WHAT YOU SHOULD DO: In the reply, include exactly the lines of the entries below from the first to the line with "A methionine in", that line included.

[Records drawn from a dataset]
-*-
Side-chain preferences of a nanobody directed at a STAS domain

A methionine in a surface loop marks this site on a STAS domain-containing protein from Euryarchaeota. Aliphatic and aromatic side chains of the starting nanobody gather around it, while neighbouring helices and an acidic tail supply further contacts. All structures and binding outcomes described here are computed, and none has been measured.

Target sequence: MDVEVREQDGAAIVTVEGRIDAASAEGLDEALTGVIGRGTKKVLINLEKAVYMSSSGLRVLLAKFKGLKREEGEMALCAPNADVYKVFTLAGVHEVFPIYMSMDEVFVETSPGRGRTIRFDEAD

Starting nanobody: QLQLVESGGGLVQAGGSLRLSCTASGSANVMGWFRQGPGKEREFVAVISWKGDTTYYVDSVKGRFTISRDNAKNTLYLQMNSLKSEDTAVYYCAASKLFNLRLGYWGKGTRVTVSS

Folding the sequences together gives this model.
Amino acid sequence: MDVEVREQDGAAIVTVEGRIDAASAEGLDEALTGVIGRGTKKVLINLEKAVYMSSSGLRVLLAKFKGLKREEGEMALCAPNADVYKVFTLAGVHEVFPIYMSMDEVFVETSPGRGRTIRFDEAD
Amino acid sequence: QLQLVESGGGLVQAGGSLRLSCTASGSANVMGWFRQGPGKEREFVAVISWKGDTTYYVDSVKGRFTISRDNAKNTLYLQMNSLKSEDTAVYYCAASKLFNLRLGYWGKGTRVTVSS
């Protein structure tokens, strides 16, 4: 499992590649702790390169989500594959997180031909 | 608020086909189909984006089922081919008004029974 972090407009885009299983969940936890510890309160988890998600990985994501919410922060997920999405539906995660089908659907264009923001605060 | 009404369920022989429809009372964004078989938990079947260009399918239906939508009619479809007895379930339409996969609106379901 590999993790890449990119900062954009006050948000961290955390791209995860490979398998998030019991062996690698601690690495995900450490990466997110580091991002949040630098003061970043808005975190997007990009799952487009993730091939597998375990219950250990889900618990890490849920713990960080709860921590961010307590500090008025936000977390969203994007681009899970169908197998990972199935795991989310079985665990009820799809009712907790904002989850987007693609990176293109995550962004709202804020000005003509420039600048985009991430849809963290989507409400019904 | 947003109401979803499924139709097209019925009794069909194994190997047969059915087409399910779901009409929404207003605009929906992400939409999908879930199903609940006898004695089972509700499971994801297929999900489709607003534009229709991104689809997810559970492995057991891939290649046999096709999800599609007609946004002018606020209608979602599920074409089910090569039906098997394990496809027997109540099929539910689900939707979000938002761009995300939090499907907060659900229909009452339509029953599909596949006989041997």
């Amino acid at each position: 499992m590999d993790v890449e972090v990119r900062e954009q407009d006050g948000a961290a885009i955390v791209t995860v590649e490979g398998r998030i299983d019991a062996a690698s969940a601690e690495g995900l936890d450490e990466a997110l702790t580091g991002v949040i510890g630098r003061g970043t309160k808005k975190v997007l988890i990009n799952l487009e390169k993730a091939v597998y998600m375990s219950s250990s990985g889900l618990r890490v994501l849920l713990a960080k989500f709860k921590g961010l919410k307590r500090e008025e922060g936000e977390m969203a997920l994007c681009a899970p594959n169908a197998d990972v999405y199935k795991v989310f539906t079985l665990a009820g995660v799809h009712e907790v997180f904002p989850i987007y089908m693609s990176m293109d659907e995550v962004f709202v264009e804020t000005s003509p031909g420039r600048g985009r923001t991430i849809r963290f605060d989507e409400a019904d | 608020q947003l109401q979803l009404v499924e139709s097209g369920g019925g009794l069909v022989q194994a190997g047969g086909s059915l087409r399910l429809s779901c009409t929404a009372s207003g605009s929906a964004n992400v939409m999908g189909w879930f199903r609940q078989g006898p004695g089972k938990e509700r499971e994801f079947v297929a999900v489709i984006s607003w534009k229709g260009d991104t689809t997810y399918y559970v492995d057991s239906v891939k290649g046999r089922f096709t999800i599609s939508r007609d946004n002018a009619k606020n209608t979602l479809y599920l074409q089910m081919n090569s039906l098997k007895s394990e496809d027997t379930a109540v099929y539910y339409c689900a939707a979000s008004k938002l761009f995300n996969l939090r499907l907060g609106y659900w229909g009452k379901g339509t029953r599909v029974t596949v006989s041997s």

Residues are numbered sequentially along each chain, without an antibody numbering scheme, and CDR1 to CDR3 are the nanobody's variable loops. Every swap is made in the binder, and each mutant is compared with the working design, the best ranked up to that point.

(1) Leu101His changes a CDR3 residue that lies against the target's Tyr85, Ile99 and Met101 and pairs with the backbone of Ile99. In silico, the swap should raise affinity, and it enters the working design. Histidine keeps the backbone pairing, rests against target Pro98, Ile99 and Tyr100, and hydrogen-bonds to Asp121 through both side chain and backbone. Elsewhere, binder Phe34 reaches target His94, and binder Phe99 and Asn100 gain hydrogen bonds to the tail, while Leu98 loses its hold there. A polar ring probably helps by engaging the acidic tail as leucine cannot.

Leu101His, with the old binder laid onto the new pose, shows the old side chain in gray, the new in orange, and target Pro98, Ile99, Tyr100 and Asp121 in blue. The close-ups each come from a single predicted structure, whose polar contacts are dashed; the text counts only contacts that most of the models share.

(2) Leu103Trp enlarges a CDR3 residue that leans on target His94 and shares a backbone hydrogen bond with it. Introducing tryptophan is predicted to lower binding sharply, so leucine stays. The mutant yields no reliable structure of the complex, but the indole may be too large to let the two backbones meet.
-*-
RESPONSE BOX:
Side-chain preferences of a nanobody directed at a STAS domain

A methionine in a surface loop marks this site on a STAS domain-containing protein from Euryarchaeota. Aliphatic and aromatic side chains of the starting nanobody gather around it, while neighbouring helices and an acidic tail supply further contacts. All structures and binding outcomes described here are computed, and none has been measured.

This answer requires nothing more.